Every woman, it seems, has The Bump.
You see them at the grocery store. You see them at work, at the gym, on the street, maybe even in your own family: it seems like everyone has a Baby Bump except you, and that’s okay. That’s your decision, and in “Childfree by Choice” by Dr. Amy Blackstone, you’ll see how you’re not changing diapers. You’re changing society.
For months now, your parents have been asking when you’ll make them grands, the answer to which is “never” but nobody seems to believe you. They say you’ll change your mind or that it’s “unnatural.”
That, says Dr. Blackstone, is something everyone hears if they’ve come to the same decision. Here, she picks apart the arguments that are generally lobbed at those who’ve chosen to be “childfree.”

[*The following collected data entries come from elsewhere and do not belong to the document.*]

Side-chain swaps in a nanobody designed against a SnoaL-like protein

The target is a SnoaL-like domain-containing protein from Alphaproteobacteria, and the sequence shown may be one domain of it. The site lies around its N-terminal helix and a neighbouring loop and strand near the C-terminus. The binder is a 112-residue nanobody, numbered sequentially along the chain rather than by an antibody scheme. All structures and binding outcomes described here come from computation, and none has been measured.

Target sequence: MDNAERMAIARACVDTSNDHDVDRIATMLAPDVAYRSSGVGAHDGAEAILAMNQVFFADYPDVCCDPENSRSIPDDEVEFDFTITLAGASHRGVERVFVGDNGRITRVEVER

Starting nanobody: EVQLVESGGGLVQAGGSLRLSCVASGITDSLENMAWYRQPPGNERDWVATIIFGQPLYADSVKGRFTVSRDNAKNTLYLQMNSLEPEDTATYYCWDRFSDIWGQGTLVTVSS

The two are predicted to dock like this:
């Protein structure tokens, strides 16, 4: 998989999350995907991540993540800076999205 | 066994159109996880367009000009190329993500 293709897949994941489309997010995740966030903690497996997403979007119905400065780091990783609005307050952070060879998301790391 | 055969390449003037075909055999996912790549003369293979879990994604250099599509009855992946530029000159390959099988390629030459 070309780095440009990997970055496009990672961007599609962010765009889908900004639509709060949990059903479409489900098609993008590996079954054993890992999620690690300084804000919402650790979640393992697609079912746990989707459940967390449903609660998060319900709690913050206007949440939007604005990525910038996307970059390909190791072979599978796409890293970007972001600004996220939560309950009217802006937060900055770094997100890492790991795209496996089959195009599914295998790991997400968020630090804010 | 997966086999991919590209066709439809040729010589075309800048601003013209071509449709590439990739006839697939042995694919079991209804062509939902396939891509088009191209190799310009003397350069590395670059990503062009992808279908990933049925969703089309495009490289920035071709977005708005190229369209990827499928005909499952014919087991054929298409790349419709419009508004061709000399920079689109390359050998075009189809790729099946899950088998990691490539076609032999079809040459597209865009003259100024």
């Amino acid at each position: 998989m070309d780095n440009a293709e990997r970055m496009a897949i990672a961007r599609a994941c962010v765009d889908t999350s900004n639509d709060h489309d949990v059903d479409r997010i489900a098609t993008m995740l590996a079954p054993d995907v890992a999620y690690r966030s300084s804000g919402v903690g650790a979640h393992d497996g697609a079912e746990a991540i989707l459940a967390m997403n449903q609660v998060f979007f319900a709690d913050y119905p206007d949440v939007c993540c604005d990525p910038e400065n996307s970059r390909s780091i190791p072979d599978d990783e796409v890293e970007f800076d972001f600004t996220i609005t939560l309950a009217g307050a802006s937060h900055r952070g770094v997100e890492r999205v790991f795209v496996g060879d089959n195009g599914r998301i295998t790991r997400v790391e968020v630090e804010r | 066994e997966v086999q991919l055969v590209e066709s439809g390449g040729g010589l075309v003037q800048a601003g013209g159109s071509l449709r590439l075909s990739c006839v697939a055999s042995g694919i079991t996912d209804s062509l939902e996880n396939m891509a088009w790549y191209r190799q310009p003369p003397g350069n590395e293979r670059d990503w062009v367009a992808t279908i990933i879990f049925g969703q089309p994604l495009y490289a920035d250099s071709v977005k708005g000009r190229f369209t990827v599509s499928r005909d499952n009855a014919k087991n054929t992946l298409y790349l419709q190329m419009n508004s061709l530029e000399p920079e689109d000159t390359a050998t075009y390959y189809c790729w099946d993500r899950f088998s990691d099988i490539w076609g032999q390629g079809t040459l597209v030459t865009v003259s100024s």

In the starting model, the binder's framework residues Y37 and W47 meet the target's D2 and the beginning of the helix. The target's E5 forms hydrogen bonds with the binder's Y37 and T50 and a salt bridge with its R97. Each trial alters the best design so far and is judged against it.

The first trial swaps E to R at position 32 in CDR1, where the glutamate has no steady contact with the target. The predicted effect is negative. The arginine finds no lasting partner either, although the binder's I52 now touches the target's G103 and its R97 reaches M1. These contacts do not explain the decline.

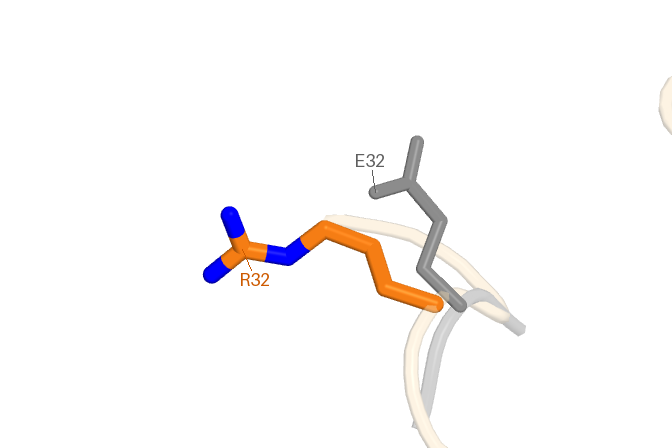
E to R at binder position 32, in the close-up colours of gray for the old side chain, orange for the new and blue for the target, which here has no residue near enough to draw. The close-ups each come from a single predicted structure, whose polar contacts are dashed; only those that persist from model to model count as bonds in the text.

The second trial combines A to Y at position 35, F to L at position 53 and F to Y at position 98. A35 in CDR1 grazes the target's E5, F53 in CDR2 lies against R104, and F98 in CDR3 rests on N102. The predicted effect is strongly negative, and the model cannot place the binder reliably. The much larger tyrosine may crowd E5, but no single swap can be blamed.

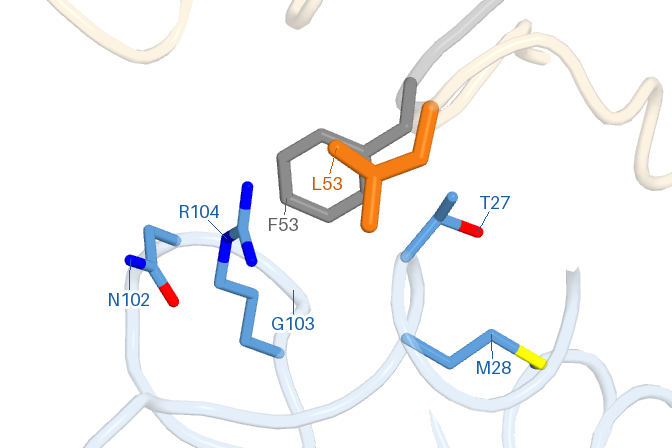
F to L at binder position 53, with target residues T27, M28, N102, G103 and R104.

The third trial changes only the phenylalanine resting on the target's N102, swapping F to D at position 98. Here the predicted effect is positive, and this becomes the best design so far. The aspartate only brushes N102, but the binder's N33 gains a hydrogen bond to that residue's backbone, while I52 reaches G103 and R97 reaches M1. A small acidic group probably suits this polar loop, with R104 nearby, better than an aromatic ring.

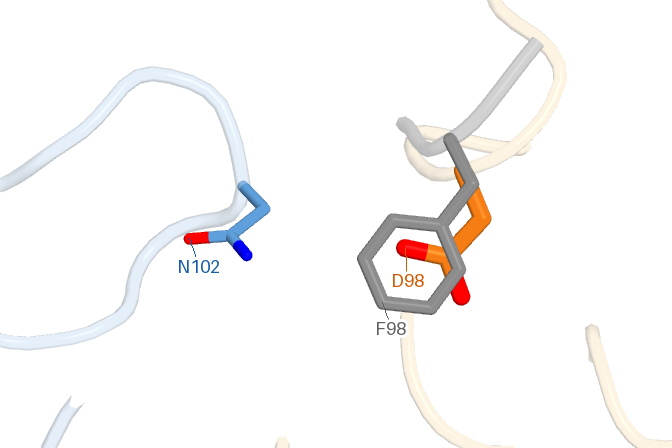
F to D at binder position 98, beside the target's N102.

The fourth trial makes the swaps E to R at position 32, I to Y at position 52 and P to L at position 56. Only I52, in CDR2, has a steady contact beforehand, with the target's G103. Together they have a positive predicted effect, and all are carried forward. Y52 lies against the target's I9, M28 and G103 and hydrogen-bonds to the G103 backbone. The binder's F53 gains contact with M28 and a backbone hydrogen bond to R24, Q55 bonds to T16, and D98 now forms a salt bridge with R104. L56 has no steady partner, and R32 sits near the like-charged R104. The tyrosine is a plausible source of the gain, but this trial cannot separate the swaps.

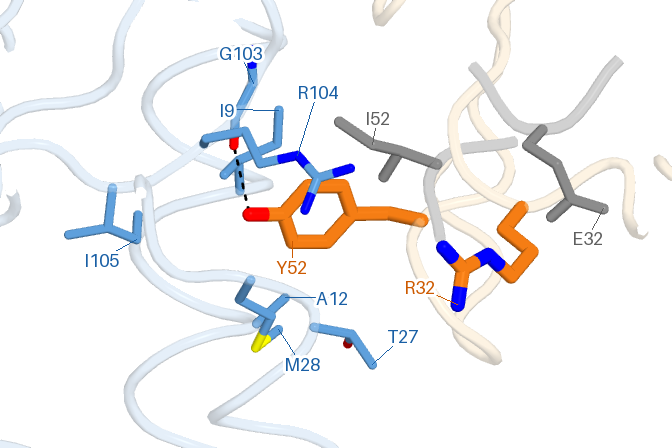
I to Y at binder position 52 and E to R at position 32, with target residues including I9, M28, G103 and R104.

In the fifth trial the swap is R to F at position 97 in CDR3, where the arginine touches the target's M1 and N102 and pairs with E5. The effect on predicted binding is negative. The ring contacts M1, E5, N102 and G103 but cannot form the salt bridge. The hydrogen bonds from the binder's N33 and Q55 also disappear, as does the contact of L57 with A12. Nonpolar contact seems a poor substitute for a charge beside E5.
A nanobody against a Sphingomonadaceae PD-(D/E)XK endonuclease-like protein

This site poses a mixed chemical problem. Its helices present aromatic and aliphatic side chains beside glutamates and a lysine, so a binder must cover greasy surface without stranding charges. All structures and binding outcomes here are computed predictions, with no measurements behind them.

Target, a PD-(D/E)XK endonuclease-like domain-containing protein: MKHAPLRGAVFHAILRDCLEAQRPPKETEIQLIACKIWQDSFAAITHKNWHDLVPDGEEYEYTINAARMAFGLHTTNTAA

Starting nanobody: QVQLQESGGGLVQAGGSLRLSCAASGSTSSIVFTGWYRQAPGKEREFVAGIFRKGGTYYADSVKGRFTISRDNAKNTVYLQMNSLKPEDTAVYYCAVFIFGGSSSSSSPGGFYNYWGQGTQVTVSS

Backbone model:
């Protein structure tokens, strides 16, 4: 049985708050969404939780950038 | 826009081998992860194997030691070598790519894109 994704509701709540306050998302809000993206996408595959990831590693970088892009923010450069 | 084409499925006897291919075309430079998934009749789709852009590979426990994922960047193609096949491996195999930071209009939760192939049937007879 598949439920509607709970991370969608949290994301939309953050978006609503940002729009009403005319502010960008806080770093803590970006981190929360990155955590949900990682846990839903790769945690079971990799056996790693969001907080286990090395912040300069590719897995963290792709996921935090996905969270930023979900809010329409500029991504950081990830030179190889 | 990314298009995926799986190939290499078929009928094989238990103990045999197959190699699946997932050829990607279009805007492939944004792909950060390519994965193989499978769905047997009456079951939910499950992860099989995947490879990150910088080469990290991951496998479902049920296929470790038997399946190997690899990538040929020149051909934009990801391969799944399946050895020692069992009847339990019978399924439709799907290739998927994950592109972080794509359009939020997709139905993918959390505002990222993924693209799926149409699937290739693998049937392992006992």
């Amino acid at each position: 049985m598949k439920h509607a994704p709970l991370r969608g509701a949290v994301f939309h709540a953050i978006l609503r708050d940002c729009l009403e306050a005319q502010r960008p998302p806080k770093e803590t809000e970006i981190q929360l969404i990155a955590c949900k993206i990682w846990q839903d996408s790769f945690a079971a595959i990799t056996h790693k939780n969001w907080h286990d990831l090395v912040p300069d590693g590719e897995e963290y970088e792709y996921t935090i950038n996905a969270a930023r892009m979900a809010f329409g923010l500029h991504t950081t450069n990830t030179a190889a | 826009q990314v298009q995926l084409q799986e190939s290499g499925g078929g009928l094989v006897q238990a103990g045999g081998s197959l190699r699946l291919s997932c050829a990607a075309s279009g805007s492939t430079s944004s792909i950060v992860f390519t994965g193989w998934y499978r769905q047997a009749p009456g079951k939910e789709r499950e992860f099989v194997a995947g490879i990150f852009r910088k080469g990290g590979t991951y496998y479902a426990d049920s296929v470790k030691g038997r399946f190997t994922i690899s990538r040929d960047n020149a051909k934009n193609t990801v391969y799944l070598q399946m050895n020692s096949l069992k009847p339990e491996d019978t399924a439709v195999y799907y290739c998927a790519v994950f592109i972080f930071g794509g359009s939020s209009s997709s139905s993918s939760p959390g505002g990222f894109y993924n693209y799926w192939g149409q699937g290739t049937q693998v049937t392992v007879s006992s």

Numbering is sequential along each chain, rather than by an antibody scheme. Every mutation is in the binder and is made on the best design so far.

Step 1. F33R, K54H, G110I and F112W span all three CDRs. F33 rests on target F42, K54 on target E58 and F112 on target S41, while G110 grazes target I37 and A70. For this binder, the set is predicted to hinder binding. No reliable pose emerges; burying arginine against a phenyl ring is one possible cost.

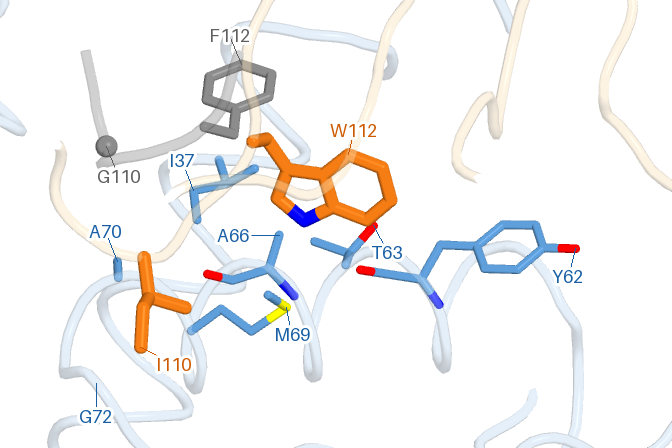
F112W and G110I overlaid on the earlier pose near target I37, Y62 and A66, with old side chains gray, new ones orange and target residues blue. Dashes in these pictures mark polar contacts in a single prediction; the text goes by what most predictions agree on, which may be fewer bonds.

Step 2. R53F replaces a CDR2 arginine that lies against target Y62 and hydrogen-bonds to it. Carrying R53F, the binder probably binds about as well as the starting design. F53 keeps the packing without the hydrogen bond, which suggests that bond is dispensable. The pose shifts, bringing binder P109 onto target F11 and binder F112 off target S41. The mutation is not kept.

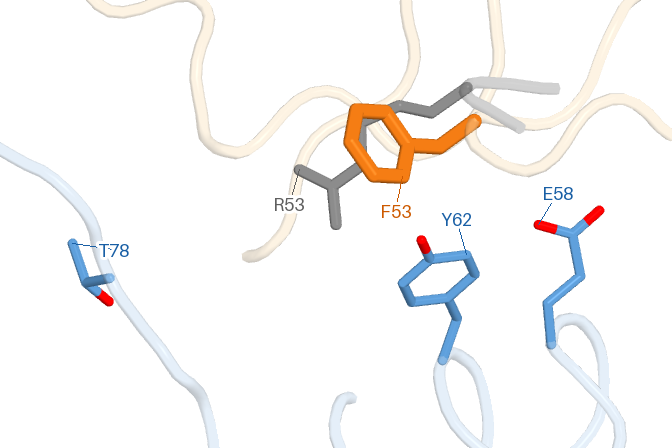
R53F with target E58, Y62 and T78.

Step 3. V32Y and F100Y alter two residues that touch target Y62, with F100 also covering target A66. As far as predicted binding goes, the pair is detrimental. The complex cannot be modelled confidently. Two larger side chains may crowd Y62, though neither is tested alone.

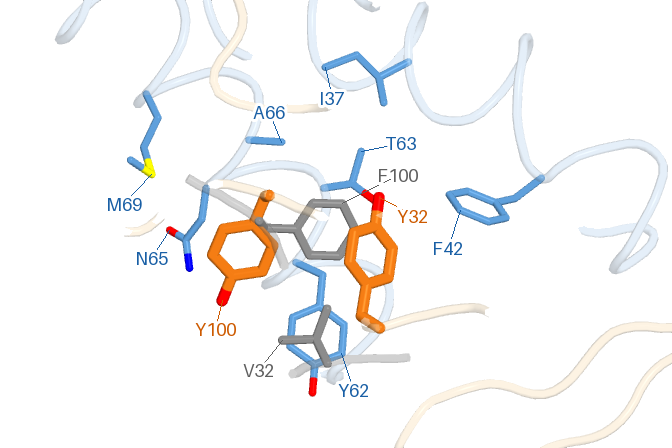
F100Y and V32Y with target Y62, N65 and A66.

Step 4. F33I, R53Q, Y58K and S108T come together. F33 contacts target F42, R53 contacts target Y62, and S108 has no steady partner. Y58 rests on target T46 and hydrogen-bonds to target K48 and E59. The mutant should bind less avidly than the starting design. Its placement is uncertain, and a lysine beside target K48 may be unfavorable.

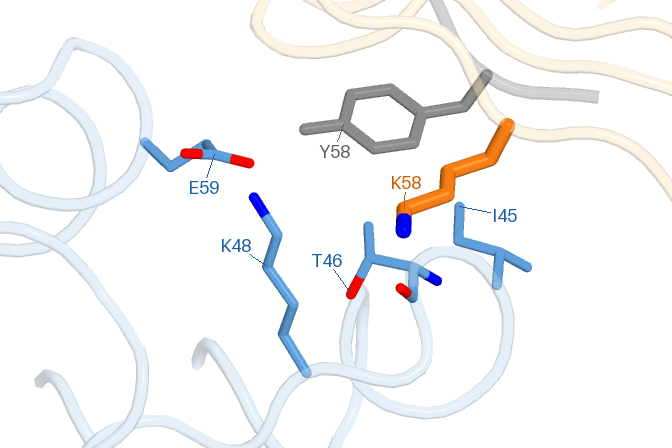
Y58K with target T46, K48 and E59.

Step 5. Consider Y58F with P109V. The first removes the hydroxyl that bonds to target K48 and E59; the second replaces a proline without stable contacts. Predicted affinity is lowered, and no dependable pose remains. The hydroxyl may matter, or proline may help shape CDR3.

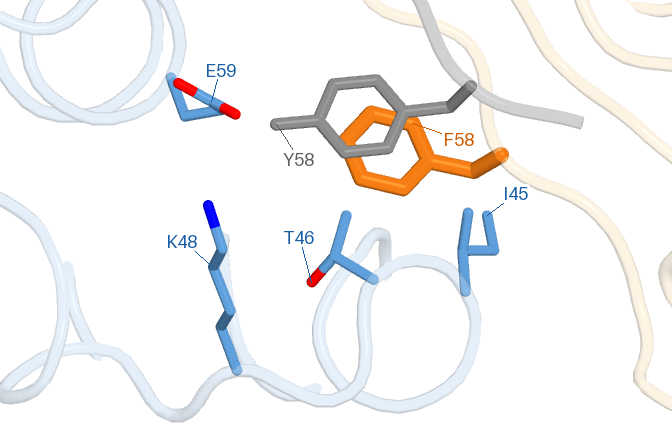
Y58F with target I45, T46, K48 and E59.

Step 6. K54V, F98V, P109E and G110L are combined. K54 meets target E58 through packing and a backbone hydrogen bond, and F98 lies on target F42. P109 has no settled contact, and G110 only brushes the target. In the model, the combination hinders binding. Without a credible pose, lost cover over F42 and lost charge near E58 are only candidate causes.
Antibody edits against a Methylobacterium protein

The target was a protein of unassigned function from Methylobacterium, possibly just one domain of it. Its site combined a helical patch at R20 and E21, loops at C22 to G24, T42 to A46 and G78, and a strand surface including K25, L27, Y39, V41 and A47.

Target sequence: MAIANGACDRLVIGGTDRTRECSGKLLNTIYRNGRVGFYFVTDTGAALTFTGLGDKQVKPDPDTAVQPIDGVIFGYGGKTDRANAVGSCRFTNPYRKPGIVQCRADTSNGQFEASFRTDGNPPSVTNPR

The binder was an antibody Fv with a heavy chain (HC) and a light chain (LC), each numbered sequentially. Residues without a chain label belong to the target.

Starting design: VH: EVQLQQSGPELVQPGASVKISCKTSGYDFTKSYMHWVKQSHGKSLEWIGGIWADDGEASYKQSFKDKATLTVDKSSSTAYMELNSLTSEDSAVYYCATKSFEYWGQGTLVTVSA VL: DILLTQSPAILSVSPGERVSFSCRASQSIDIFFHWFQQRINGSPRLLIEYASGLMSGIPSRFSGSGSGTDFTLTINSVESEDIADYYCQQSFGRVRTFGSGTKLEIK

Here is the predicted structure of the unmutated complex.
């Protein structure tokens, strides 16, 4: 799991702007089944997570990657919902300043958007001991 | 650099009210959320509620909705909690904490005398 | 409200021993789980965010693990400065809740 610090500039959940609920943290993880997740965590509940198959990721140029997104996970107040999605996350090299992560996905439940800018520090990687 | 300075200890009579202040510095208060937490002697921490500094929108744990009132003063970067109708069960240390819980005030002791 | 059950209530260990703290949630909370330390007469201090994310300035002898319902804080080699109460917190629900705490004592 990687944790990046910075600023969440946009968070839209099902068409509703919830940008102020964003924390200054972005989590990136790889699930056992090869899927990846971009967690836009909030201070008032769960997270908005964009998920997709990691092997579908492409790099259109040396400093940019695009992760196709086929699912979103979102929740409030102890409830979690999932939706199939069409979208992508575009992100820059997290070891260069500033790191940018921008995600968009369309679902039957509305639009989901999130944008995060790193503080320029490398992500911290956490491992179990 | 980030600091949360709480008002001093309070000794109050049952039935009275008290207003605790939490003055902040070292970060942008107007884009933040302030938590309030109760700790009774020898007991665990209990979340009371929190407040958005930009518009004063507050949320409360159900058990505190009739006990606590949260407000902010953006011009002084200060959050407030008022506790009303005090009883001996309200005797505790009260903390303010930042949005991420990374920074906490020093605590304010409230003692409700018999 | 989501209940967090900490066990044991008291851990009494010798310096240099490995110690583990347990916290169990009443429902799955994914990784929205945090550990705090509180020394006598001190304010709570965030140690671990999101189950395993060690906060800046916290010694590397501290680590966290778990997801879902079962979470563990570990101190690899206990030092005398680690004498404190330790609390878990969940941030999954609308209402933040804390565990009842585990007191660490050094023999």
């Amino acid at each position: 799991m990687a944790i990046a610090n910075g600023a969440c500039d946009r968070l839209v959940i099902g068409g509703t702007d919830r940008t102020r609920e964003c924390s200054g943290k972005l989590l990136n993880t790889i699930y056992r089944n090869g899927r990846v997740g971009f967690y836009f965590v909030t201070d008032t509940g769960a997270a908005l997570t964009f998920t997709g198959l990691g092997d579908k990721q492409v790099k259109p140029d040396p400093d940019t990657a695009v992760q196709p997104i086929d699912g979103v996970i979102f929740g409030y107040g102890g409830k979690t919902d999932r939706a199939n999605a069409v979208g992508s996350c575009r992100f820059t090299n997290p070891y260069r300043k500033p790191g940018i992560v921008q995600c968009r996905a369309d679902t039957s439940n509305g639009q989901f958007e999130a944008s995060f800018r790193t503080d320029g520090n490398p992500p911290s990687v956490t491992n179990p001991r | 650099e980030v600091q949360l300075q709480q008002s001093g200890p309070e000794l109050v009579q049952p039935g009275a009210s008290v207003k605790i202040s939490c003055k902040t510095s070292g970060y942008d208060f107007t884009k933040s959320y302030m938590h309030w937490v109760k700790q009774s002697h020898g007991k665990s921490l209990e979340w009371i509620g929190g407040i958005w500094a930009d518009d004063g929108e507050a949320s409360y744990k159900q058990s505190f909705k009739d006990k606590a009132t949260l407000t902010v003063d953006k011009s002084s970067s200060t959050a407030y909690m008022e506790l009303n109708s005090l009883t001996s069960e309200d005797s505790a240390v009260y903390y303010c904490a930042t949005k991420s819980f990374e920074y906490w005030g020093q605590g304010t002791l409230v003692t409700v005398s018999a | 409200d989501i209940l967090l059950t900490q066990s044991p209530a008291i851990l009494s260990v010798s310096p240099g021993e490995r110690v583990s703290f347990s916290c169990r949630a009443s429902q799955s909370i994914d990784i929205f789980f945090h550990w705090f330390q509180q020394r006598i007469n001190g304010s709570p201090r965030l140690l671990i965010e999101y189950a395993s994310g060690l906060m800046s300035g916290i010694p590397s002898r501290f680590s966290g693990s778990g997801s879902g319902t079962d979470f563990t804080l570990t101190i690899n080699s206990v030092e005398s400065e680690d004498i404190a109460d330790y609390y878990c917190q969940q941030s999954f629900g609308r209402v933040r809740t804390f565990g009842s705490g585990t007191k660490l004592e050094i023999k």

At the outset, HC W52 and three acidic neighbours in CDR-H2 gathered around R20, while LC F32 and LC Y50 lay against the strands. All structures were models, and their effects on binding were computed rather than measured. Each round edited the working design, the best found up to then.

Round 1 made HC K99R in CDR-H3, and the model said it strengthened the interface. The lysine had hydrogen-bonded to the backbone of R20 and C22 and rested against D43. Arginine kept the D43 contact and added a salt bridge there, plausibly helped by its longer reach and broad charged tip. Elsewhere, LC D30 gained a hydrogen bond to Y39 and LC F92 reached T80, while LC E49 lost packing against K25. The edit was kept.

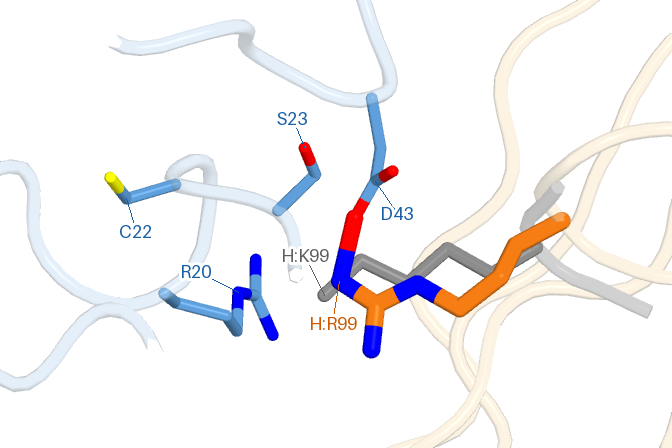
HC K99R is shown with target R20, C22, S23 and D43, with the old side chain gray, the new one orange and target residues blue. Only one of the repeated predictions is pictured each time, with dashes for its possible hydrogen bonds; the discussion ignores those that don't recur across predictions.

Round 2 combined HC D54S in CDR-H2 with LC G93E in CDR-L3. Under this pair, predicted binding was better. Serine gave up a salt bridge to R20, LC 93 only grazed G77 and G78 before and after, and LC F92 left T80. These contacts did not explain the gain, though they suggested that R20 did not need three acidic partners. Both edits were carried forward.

First, the distinction: childfree is when someone has opted not to have kids which, as polls show, describes nearly fifty percent of American women ages 15 to 44. “Childless” is when someone wants children but cannot have them. The latter often comes with regrets; the former rarely does, despite the unsolicited advice.
The childfree endure a lot of scolding, Blackstone says, and it’s largely based in culture and social mythology. Choosing not to have children is common, and pregnancy is not what makes a woman. Maternal behavior is not innate, and mothers and their biological children do not have mystical bonds; in fact, it really does take a village to raise a child in some cultures, and it works.
Indeed, everybody has an opinion about women (and it’s mostly women about whom Blackstone writes) who have opted not to give birth, even as there’s a lot of thought that goes into the decision. Taking a strong stance can mean becoming something of a pariah, not to mention constant explaining that no, you don’t hate kids; no, you’re not “selfish”; and no, it’s none of anybody else’s business…
Rant, affirmation, support, “Childfree by Choice” is all that and a pile of controversy, even as it lays out very valid reasons why it shouldn’t be. Author Dr. Amy Blackstone, childfree herself, methodically shows that choosing not to be a parent is normal and quite common, and the numbers of childfree Americans are growing.
So who’s the audience for this book, anyhow, then?
Anyone who’s already eschewed reproducing will devour it; it’s a book that’ll make the childfree feel like bobblehead dolls nod-nod-nodding in recognition. It’s calm, and filled with validation and affirmation to counter the guilt-tripping. Statistics and case studies further offer a sense of affinity for like-minded readers but, they aren’t the only ones to benefit from reading this book: Blackstone found in her research that childfree adults are often happy to have kids in their lives.
That’s an important point in this treatise of understanding, both of self and of other viewpoints, and it’s rich in information for non-parents and parents alike. “Childfree by Choice” is for anyone concerned about today’s family life, so bump it to the top of your TBR list.